To learn how to set up this lab on virtual or physical systems, please check the previous tutorials of this tutorial series.

This tutorial is the fifth tutorial of the tutorial series "How to configure DNS name servers in Linux.". Other tutorial of this tutorial series are the following.

How to configure DNS Server in Linux

How to configure a caching only name server

How to configure DNS Forwarding and a forwarder name server

How to configure a primary or master authoritative name server

How to configure reverse mapping on DNS name servers

Configuring the primary name server to allow a zone transfer

Authoritative name servers use zone files to resolve DNS queries. Zone files are created only on primary name servers. Secondary or slave name servers receive them from the primary name servers in a process called a zone transfer.

By default, primary name servers do not allow zone transfers. We need to manually configure each zone which zone file we want the name server to transfer to the slave name servers. To allow a zone transfer to DNS clients, we need to configure the allow-transfer option in the zone configuration.

In our lab, we configured the primary authoritative name server on RHELServer1. On this system, open the /etc/named.conf file and add RHELServer2's IP address to this option in the example.com zone.

zone "example.com"{
	type master;
	file "example.com.db";
	allow-transfer {192.168.29.101;};
};

The above configuration instructs this server to transfer the zone data file to 192.168.29.101 (slave name server).

allow zone transfer

Restart the named service.

restart named service

Configuring the secondary or slave authoritative name server

On the RHELServer2 system, install the bind and bind-utils packages and open the /etc/named.conf file. In this file, add RHELServer2's IP address in the listen-on port 53 option and network address in the allow-query option.

These options configure the name server to listen and answer DNS queries from the network 192.168.29.0/24 on the IP address 192.168.29.101.

Add a zone configuration for the example.com domain. In this configuration, configure three options: type, file, and masters.

The type option defines the role of this server for this zone. To configure this server as the secondary or slave name server for this zone, we use the value slave here.

The file option defines the zone file's name. The slave name server uses this file to answer DNS queries that belong to this domain when the master name server is not available. We don't create zone files on slave name servers. Slave name servers automatically fetch them from the primary name servers and save them in the /var/named/slaves directory.

The masters option defines the primary or master name servers' IP addresses. The slave name server automatically fetches zone files from name servers defined in this option.

Add the following zone configuration.

zone "example.com"{
	type slave;
	file "slaves/example.com.db";
	masters {192.168.29.100;};
};

The above configuration configures this server as an authoritative slave name server for the example.com zone. To resolve queries for this zone, it uses the /var/named/slaves/example.com.db file.

The following image shows the configured /etc/named.conf file on the slave name server.

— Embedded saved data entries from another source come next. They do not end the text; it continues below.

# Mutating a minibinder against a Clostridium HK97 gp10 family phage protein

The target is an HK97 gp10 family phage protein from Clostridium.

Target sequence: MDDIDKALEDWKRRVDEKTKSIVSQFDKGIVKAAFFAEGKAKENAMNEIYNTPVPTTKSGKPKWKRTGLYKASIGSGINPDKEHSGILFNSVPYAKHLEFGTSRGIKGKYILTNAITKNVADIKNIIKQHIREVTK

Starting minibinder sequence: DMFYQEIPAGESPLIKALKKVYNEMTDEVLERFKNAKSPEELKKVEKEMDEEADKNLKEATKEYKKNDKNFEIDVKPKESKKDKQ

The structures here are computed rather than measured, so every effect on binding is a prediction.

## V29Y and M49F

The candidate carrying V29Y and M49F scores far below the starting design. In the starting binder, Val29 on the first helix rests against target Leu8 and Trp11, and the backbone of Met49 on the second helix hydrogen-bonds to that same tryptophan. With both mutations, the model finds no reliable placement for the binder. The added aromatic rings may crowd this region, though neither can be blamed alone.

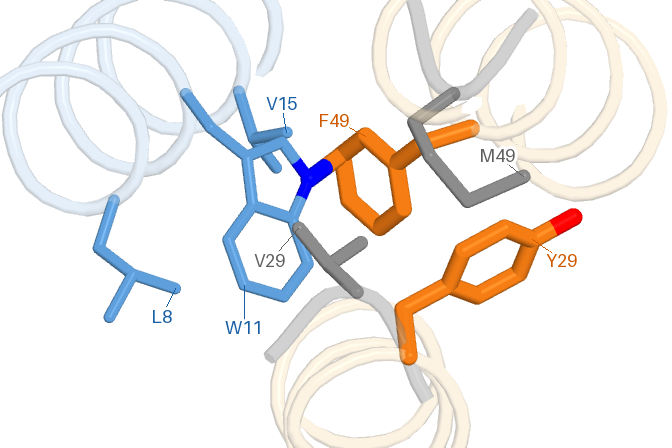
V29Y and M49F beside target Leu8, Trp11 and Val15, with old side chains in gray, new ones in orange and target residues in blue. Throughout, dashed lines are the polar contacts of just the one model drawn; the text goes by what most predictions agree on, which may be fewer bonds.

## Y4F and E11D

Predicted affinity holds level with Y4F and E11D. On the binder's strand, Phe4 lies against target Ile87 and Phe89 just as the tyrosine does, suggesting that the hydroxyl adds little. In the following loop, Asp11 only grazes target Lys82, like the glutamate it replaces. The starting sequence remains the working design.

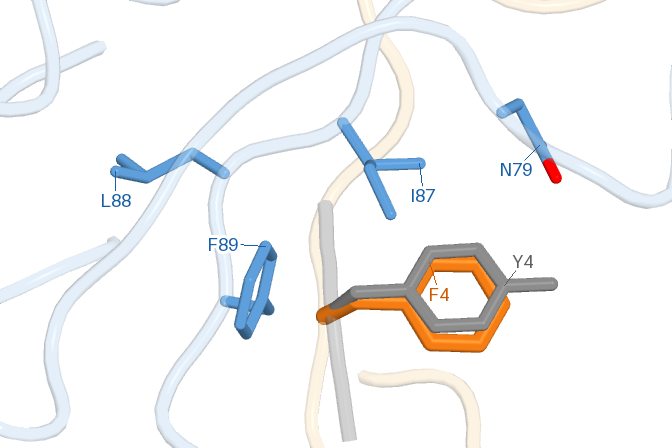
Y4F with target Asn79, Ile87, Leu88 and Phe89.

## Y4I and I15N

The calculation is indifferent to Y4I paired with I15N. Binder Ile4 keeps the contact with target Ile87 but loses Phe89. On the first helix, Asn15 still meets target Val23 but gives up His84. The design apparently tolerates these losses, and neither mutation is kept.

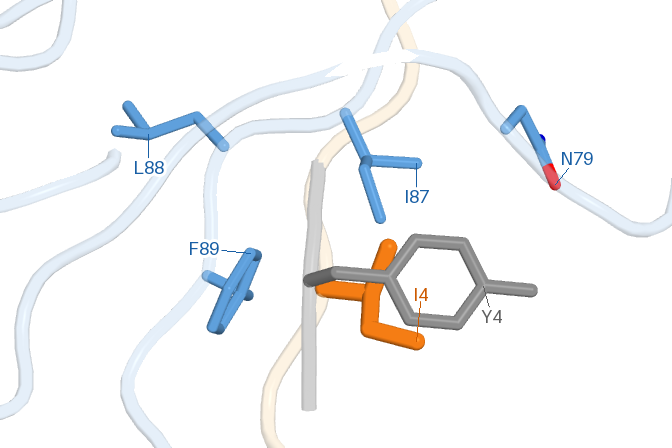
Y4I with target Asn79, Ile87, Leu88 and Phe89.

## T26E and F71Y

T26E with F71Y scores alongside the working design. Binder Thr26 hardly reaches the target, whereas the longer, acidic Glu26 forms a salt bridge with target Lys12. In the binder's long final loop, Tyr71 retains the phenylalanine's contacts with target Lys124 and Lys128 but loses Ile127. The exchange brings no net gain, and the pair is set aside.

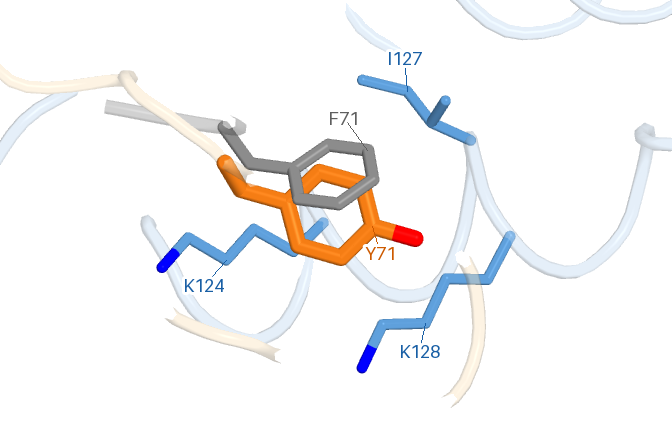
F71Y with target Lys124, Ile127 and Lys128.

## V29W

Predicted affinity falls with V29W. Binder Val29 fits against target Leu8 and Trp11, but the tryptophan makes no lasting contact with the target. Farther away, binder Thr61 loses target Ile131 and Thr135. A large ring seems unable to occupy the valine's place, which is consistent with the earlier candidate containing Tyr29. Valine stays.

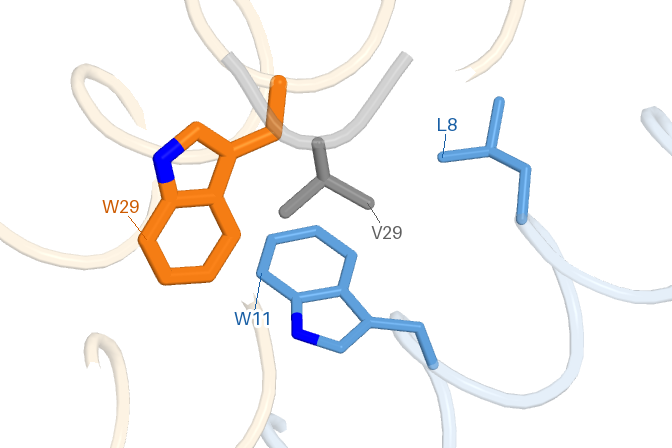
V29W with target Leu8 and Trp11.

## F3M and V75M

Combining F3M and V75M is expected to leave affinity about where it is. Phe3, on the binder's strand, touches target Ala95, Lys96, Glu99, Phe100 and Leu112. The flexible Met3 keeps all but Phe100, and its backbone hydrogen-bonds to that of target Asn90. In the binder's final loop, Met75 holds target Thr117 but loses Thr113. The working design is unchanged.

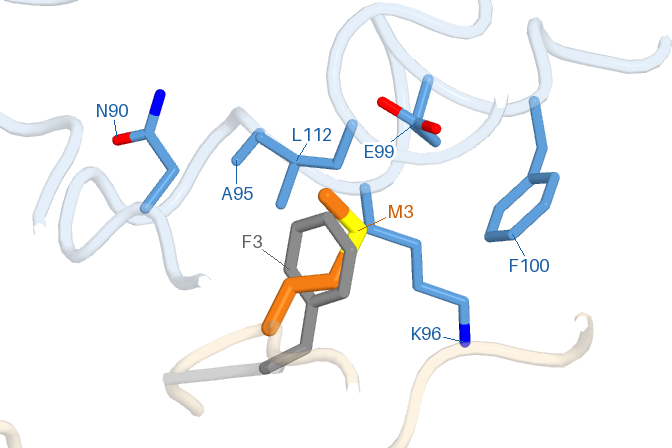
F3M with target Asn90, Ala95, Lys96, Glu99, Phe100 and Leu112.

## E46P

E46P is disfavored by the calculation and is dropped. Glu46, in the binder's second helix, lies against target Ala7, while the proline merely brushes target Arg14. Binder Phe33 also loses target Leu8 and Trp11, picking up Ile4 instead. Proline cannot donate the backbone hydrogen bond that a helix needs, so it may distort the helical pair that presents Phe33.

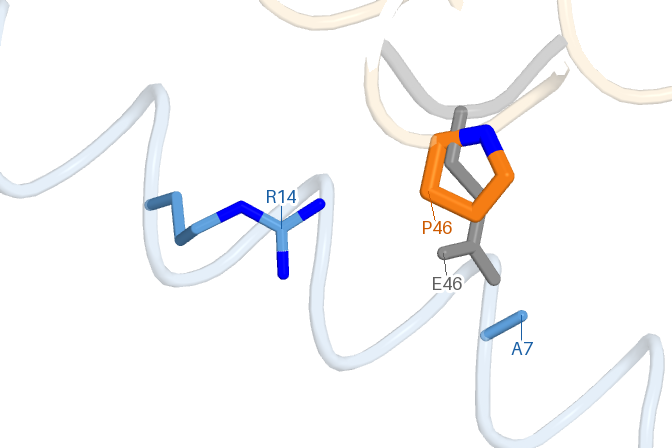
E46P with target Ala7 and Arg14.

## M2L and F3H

configuring dns slave name server

Restart the named service and check the /var/named/slaves directory to verifies the slave server fetches the zone file from the primary name server.

fetching zone file from server

Adding the firewall rule for the DNS service

By default, the firewall does not allow DNS queries from other systems. It means the firewall will drop all incoming DNS queries from DNS client systems. To view the default zone and add an allow rule for the DNS traffic, use the following commands.

#firewall-cmd --get-default-zone
#firewall-cmd --zone=public --add-service=dns

firewall rule for dns traffic

The firewall will flush this rule when you exit the current session. To add this rule permanently, use the --permanent option. The following command adds this rule permanently.

#firewall-cmd --zone=public --add-service=dns --permanent

Configuring DNS clients

A DNS client first sends DNS queries to the primary name server. If the primary name server is down, it sends queries to the secondary or slave name server.

Edit the IP configuration on RHELClient and add the slave name server's IP address.

ip configuration on client

Restart the connection and verifies the secondary name server's IP address.

verify name server ip addresses

Testing and verifying the slave authoritative name server

A slave name server resolves DNS queries when the master name server is not available. To verify it, first resolve the name pc1.example.com from the client system.

testing slave name server configuration

As we can see in the above image, the query has been resolved by the primary name server.

Now let us stop the DNS service on the primary name server.

stop name server

Now test again.

verifying dns slave

As we can see in the above output, this time the query has been resolved by the slave name server. It verifies the following.

  • If the primary name server is up, it resolves queries.
  • If the primary name server is not available, the secondary name server resolves queries.